17. A microbial composition comprising HYTa, HYTb and HYTc.

18. A process comprising contacting soil, seed, seedling or plant foliage with HYTa.

19. The process of claim 18 further comprising contacting soil, seed, seedling or plant foliage with at least one of chitin, chitosan, glucosamine and amino acids.

20. The process of claim 18 further comprising contacting soil, seed, seedling or plant foliage with two or more of chitin, chitosan, glucosamine and amino acids.

21. The process of claim 18 further comprising contacting soil, seed, seedling or plant foliage with three or more of chitin, chitosan, glucosamine and amino acids.

22. The process of claim 18 further comprising contacting soil, seed, seedling or plant foliage with chitin, chitosan, glucosamine and amino acids.

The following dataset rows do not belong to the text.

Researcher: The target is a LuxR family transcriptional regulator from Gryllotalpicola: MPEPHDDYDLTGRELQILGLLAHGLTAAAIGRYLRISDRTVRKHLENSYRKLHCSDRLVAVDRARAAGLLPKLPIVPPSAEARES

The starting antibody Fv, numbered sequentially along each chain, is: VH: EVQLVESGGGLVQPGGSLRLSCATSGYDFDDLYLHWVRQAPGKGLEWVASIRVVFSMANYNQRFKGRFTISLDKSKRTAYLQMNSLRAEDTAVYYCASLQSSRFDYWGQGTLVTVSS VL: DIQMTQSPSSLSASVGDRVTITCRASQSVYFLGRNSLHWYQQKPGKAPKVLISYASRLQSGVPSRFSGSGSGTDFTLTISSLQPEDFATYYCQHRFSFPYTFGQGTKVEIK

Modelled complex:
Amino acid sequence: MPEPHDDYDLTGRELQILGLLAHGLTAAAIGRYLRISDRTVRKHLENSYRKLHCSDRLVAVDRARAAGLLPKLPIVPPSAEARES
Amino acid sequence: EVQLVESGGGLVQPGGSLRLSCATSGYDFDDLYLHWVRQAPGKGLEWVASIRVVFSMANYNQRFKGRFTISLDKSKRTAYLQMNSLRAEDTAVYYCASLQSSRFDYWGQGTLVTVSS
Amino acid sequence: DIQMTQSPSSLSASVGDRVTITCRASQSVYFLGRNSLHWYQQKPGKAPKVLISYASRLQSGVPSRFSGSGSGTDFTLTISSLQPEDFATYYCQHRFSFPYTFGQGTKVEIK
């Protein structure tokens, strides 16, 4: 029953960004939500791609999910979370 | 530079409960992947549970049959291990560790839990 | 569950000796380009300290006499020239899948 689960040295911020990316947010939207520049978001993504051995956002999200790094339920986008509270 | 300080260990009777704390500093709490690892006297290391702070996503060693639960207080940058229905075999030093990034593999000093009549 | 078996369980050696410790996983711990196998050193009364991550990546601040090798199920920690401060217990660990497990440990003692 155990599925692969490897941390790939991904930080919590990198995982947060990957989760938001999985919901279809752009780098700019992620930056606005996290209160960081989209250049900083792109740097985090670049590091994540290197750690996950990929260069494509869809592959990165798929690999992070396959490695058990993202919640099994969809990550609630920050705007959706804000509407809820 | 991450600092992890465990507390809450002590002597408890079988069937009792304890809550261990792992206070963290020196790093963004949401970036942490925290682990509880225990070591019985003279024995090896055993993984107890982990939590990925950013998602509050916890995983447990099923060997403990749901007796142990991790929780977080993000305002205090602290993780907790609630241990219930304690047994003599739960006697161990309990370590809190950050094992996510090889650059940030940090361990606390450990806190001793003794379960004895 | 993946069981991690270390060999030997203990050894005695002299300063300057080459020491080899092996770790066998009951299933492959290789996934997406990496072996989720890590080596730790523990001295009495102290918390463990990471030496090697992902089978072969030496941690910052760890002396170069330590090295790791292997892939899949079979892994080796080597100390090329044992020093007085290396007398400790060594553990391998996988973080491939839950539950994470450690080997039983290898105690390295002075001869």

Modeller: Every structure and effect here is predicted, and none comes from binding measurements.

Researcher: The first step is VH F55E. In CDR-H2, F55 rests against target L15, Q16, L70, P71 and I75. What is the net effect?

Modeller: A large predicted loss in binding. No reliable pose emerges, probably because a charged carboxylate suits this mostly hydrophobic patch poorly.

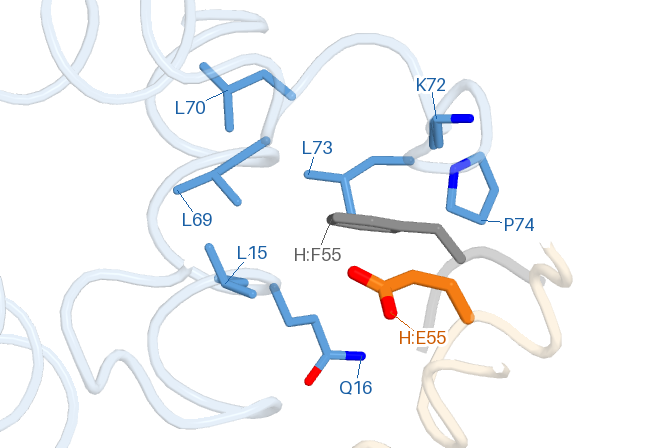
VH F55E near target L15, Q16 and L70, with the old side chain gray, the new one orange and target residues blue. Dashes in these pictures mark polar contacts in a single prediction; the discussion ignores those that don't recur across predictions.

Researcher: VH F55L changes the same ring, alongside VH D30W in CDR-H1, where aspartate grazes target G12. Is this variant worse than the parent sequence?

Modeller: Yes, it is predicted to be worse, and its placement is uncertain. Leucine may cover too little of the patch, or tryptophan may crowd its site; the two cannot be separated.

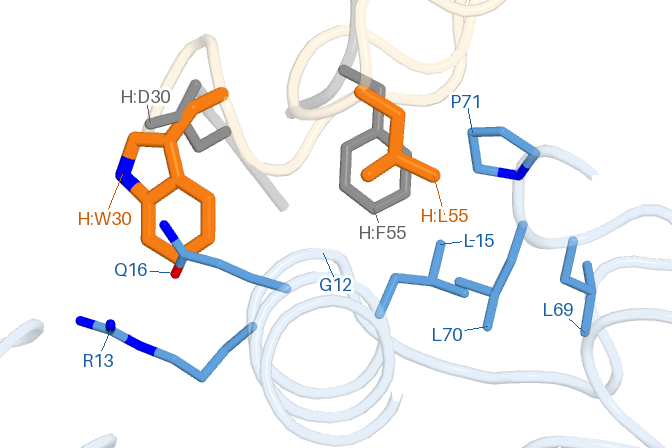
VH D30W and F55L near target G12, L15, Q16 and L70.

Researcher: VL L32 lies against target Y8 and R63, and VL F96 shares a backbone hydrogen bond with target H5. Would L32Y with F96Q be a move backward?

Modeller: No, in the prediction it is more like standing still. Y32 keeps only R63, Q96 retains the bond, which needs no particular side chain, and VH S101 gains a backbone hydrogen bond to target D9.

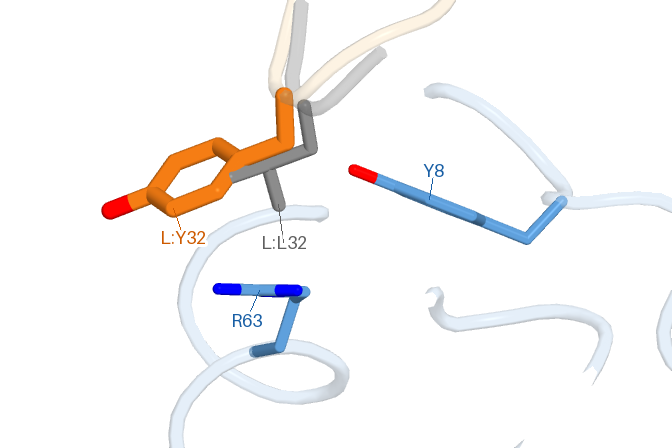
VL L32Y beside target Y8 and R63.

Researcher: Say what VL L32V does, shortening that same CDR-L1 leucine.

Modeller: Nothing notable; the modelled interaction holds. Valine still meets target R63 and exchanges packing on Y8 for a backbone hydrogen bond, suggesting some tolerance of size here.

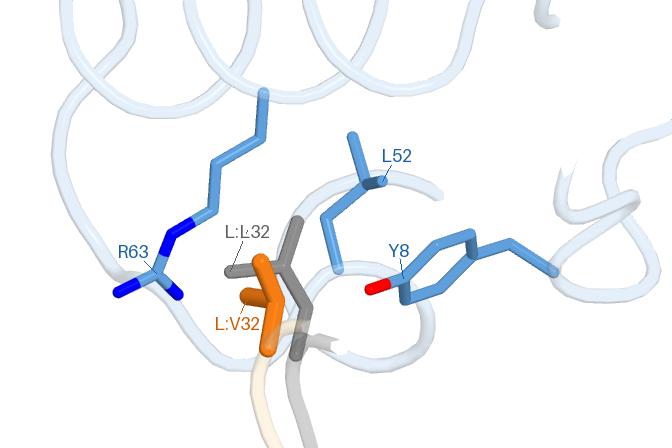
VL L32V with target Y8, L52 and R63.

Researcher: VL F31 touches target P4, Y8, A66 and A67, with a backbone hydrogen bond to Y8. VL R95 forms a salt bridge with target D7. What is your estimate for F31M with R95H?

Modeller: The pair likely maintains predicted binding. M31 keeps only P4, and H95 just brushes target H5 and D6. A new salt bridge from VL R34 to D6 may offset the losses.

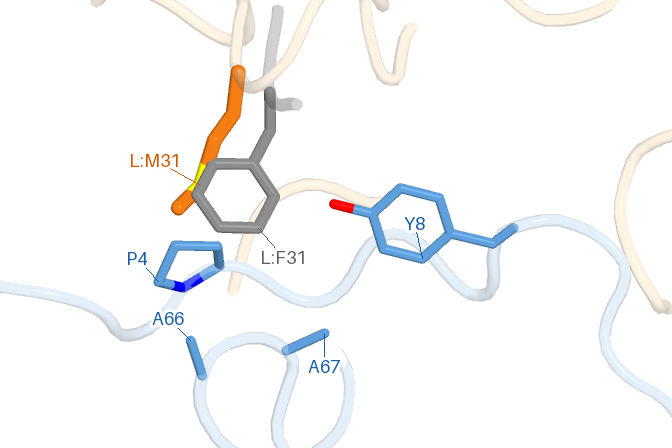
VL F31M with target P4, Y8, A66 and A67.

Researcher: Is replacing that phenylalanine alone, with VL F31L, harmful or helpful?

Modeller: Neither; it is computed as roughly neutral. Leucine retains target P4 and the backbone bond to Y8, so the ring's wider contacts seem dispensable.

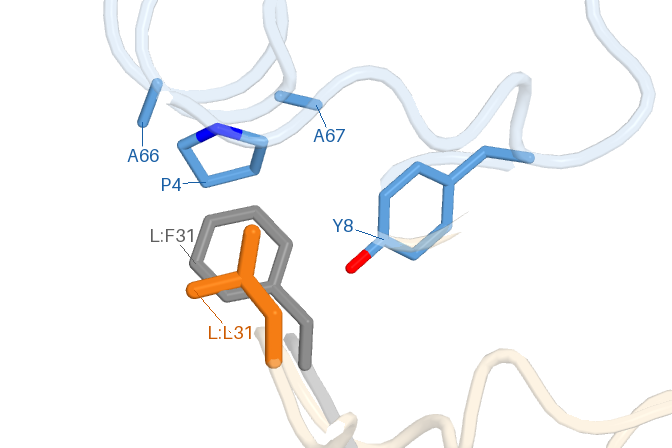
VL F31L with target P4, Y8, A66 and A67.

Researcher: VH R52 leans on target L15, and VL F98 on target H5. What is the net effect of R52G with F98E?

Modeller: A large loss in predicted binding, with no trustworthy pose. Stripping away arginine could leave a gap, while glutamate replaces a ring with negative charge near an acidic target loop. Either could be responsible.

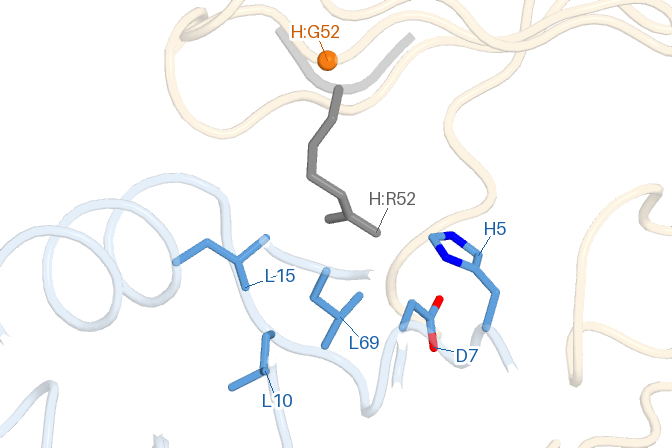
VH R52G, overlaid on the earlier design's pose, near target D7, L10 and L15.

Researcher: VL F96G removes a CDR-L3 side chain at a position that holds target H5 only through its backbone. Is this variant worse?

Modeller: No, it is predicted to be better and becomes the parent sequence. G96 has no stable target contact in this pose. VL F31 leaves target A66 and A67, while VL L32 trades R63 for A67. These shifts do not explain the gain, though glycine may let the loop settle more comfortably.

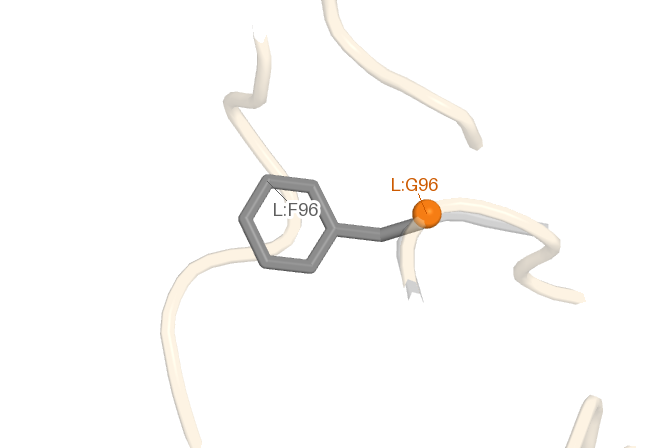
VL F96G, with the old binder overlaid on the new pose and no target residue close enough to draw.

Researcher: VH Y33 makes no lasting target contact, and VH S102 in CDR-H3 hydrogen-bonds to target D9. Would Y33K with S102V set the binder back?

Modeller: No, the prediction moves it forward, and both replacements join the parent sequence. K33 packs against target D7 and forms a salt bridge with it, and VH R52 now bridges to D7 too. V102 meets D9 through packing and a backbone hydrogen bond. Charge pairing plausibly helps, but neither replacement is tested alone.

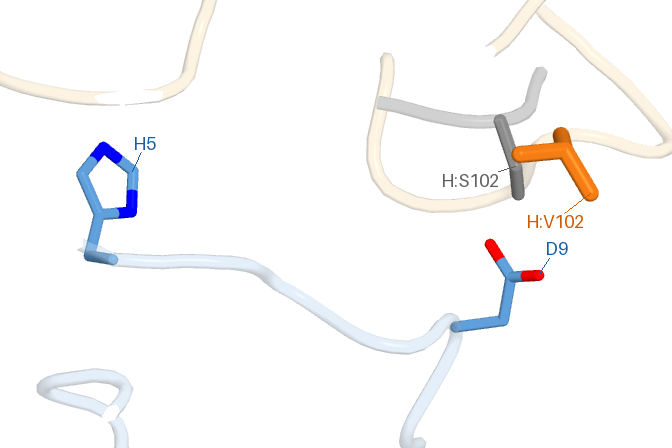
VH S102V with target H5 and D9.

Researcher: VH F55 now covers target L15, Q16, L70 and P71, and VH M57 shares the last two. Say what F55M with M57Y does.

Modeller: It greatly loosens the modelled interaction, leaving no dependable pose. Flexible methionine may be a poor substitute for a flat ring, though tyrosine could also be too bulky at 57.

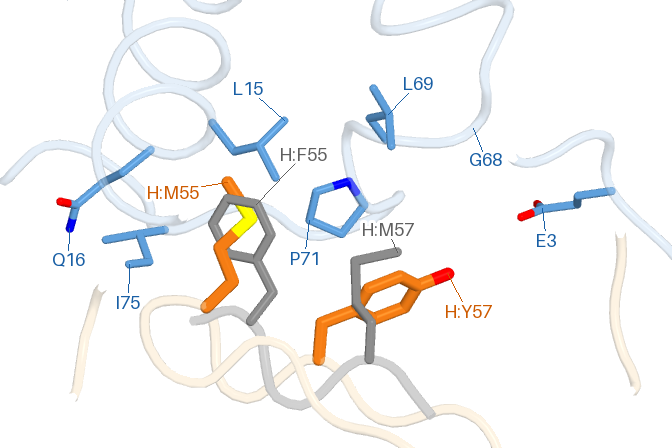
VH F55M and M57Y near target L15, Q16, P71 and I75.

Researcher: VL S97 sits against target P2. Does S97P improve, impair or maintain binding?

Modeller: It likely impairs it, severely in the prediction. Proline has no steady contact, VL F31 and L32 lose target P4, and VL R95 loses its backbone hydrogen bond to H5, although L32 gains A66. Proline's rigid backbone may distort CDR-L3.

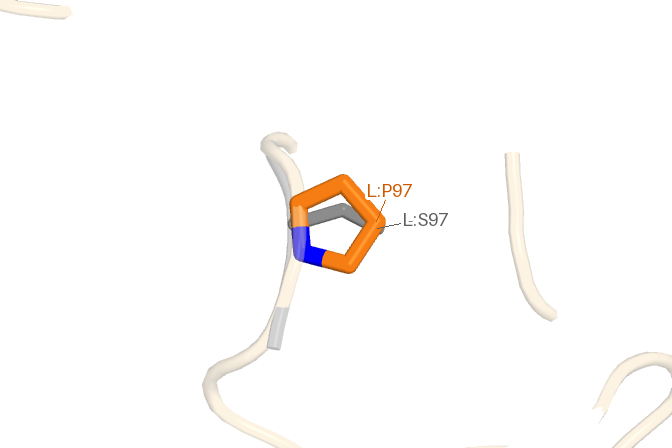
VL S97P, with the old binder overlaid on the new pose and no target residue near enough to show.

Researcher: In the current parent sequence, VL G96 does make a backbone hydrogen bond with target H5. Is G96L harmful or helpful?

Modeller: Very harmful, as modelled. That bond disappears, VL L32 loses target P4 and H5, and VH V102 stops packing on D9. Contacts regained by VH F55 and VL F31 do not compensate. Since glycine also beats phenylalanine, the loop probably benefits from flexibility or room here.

23. The process of any of claims 18 through 22 where said chitin is from HYTc.

24. The process of any of claims 18 through 22 where said chitosan, glucosamine and amino acids are from HYTb.

25. The process of claims 18 through 24 wherein said HYTa is activated in an aqueous solution for 24-168 hours before said contacting.

26. The process of claim 18 through 24 wherein said contacting is of said soil to form treated soil.

27. The process of claim 24 wherein said method further comprises contacting said treated soil or foliage in said soil with one or more of HYTa, chitin, chitosan, glucosamine and amino acids.

28. The process of claim 15 wherein said contacting is of said foliage to form treated foliage.

29. The process of claim 28 wherein said method further comprises contacting said treated foliage or soil containing a plant with said treated foliage with one or more of HYTa, chitin, chitosan, glucosamine and amino acids.

30. The process of claim 18 wherein said plants, seedlings or seeds are present in said soil prior to said contacting step.

31. The process of claim 18 wherein prior to said contacting of said treated soil, plants, seedlings or seeds are transplanted to said treated soil.

32. Activated HYTa made by incubating HYTa in the presence of HYTc for 24-168 hours.

33. A process comprising combining activated HYTa and at least one of HYTb and HYTc to form a mixture.

34. The process of claim 28, further comprising applying said mixture to soil, foliage seed or seedlings.

35. A composition consisting essentially of HYTa and at least one of HYTb or HYTc.

36. A composition consisting essentially of HYTa, HYTb and HYTc.

37. A treated soil composition comprising soil treated with HYTa

38. A treated plant comprising a plant treated with HYTa

39. A treated seed or seedling comprising a seed or seedling treated with HYTa.